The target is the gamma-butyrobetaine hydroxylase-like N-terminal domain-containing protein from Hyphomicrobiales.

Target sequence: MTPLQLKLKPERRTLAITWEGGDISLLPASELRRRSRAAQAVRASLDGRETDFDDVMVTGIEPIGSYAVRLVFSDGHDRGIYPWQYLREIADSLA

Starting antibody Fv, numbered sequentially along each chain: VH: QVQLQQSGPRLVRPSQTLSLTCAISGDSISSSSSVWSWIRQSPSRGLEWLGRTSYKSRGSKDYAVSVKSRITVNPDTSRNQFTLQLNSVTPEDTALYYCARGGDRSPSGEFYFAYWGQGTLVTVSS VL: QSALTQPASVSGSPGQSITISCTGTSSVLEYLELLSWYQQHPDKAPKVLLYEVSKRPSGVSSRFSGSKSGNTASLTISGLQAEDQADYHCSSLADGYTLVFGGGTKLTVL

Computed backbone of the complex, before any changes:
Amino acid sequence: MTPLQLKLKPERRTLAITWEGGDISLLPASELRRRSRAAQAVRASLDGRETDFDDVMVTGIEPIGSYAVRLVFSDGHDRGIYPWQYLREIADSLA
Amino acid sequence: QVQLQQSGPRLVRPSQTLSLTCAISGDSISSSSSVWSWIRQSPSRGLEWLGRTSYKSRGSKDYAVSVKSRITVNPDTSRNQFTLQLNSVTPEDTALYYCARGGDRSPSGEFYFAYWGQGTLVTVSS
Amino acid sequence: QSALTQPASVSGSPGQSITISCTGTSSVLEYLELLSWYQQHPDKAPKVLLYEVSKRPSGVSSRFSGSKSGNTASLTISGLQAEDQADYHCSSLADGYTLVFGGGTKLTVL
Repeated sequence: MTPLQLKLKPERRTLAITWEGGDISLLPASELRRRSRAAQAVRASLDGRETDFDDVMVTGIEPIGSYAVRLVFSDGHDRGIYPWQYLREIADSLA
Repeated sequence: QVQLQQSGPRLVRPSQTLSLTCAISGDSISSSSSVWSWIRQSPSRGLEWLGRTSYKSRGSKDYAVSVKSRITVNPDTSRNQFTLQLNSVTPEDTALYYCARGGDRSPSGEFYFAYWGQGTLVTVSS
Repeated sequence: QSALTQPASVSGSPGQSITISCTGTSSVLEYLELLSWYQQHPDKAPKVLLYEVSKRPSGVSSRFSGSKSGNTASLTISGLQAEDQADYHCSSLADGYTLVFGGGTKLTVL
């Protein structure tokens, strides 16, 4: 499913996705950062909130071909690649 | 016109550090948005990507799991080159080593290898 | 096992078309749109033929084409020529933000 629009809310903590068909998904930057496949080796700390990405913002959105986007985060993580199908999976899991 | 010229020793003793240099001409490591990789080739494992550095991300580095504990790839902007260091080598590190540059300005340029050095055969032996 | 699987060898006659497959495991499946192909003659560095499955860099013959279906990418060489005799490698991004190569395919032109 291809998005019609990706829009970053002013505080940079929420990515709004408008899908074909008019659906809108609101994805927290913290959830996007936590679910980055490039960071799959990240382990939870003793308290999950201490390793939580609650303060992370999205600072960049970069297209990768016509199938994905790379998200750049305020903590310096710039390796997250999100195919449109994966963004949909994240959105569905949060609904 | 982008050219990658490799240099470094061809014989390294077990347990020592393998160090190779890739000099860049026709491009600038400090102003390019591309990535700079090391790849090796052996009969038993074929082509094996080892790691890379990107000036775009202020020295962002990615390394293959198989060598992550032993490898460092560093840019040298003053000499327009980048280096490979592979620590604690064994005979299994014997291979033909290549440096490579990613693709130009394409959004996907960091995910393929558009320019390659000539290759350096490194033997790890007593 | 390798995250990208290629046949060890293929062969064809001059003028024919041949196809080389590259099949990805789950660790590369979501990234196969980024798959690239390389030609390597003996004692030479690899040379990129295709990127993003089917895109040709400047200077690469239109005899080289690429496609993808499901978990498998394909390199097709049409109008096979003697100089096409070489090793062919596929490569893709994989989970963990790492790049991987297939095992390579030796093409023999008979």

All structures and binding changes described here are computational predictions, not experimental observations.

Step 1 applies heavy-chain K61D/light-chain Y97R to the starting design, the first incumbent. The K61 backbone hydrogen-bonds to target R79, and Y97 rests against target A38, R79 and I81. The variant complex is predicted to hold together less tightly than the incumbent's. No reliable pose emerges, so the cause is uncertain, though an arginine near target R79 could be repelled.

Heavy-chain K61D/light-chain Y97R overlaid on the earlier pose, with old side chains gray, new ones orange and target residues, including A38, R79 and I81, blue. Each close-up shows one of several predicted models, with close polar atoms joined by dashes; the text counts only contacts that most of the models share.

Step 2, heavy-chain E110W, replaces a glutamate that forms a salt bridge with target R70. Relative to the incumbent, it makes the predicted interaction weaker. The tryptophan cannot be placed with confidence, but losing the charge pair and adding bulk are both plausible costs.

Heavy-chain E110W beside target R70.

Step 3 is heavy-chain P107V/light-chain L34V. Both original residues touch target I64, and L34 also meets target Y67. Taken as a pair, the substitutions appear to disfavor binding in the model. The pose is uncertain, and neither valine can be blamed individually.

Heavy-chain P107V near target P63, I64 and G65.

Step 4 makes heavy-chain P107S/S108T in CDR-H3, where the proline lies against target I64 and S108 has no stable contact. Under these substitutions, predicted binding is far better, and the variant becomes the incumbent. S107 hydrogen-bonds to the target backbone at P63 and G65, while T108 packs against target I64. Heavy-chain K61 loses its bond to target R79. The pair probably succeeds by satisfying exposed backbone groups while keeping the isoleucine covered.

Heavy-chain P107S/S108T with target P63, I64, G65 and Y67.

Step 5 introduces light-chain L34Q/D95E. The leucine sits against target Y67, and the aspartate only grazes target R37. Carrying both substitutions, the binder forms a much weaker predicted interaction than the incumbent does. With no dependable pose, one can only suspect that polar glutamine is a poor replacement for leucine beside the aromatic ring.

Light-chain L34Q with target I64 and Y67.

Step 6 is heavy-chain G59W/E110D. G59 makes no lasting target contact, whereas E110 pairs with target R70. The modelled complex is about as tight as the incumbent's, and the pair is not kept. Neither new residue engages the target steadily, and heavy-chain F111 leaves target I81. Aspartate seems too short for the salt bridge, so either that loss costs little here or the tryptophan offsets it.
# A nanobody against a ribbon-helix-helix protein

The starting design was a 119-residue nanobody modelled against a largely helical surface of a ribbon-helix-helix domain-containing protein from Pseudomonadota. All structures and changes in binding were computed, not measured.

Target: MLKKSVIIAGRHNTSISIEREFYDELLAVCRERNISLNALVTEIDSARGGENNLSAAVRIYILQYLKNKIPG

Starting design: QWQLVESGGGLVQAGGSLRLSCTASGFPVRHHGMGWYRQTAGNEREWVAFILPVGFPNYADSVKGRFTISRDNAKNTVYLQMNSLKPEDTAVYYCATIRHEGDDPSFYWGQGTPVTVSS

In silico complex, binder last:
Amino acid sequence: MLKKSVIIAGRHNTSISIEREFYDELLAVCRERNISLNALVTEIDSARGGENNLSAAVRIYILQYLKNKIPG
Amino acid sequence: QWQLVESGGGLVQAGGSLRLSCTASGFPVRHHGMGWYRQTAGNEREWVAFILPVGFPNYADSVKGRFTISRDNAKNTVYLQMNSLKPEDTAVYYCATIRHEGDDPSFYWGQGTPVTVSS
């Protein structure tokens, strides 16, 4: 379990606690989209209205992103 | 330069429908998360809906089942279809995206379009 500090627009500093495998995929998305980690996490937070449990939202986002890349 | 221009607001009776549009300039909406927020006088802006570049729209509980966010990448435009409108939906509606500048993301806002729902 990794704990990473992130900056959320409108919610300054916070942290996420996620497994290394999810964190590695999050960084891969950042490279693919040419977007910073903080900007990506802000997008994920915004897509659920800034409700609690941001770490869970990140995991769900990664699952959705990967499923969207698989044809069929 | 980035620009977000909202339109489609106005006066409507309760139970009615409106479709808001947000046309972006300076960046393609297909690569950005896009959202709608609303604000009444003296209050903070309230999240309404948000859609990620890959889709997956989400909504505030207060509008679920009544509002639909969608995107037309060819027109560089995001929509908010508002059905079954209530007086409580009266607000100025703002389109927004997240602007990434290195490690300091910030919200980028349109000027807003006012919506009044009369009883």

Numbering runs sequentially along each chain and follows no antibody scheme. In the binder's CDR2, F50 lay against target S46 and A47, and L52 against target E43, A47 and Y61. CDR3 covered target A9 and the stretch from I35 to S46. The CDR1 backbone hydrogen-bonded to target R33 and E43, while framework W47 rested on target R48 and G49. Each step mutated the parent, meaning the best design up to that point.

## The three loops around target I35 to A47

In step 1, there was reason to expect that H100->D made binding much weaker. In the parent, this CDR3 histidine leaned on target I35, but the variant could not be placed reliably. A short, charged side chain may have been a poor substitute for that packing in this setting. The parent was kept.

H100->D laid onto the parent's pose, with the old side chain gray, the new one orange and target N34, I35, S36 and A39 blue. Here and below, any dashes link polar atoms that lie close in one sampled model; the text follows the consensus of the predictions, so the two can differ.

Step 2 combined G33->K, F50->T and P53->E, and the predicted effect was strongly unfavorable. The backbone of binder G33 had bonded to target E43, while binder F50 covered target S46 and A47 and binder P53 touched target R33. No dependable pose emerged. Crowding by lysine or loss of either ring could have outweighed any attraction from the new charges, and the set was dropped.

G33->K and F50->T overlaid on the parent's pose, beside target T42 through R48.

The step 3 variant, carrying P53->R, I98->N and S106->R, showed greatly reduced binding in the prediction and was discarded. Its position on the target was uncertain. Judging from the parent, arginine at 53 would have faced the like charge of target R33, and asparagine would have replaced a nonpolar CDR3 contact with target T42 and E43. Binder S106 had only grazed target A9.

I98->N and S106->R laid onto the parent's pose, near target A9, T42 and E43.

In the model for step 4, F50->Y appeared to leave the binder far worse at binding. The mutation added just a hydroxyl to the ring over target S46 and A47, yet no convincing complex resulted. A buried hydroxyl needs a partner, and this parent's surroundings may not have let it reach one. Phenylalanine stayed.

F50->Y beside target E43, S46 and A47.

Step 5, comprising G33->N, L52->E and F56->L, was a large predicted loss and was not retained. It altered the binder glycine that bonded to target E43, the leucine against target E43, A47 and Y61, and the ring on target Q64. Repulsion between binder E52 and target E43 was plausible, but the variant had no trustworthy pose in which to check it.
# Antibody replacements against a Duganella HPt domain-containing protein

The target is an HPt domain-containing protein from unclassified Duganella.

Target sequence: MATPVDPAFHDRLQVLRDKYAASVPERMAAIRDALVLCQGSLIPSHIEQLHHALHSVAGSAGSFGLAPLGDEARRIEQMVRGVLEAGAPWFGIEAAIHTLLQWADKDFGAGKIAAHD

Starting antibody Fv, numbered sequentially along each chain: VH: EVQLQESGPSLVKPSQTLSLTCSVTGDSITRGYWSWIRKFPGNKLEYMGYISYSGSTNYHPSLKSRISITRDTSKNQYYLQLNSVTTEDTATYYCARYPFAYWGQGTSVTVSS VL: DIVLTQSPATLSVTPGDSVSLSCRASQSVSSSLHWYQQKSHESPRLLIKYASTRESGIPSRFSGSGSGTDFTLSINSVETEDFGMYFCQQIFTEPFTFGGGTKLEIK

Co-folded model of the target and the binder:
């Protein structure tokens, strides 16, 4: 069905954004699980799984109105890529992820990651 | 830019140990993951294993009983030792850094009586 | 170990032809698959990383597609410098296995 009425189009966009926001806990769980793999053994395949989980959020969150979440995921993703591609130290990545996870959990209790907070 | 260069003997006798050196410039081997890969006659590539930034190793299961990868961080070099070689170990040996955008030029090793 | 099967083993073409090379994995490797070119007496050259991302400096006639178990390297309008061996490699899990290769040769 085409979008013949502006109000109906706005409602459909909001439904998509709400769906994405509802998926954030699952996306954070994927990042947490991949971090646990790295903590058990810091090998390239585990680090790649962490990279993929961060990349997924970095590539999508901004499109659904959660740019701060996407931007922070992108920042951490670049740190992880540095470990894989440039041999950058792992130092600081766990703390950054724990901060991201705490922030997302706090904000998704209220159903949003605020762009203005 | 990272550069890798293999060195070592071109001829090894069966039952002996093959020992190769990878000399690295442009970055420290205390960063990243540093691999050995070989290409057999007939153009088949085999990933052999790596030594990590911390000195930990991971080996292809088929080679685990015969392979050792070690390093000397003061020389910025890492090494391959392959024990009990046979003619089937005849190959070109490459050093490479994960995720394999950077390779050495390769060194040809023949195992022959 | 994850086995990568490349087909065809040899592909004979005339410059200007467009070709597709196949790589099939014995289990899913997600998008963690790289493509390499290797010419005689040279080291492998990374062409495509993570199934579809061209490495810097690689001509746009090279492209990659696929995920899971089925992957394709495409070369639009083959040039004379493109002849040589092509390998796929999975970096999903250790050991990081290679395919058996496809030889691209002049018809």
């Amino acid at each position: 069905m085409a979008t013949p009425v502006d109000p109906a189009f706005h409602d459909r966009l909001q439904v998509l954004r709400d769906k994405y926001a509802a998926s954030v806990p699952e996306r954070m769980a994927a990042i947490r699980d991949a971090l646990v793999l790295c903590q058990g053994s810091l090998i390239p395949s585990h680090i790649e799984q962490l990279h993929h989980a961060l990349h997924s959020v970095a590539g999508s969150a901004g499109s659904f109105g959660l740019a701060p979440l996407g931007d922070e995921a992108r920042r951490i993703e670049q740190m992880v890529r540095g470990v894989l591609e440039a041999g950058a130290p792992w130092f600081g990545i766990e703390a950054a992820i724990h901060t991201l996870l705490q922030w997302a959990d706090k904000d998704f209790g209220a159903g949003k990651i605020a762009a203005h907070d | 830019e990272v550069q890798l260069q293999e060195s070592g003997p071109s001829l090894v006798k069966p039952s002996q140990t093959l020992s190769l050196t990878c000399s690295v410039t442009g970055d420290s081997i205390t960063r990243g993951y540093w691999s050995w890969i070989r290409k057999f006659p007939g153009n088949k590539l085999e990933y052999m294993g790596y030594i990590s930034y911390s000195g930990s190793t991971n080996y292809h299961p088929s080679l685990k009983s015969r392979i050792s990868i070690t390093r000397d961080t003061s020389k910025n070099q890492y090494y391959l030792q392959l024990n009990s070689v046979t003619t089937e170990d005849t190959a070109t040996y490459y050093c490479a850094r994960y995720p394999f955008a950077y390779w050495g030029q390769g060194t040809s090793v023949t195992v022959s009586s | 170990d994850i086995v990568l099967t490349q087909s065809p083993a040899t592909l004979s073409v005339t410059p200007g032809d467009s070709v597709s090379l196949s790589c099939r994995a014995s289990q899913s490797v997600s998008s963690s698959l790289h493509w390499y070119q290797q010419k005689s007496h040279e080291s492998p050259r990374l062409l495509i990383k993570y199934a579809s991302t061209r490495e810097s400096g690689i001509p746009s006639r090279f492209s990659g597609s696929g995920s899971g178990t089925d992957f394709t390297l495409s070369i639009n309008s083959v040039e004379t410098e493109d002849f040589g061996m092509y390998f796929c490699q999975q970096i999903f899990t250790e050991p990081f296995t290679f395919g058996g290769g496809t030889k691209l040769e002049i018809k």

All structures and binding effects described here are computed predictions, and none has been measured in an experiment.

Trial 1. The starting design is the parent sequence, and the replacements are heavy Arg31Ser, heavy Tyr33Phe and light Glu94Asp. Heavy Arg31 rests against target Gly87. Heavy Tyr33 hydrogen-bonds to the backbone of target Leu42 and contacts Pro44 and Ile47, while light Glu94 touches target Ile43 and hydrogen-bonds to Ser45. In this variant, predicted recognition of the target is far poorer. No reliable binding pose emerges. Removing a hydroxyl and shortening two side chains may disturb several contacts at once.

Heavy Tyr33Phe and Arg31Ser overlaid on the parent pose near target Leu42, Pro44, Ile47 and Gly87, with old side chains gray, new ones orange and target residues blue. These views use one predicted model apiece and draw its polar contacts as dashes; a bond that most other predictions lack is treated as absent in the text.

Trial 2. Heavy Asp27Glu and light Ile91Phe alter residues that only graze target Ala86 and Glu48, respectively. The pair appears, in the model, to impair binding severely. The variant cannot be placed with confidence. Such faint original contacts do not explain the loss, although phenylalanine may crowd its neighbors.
━━━━━━━━━━
TASK TO CARRY OUT: Count how many lines of the data include the word "described". Your reply should be that number alone.

RESPONSE TO THE EXERCISE: 2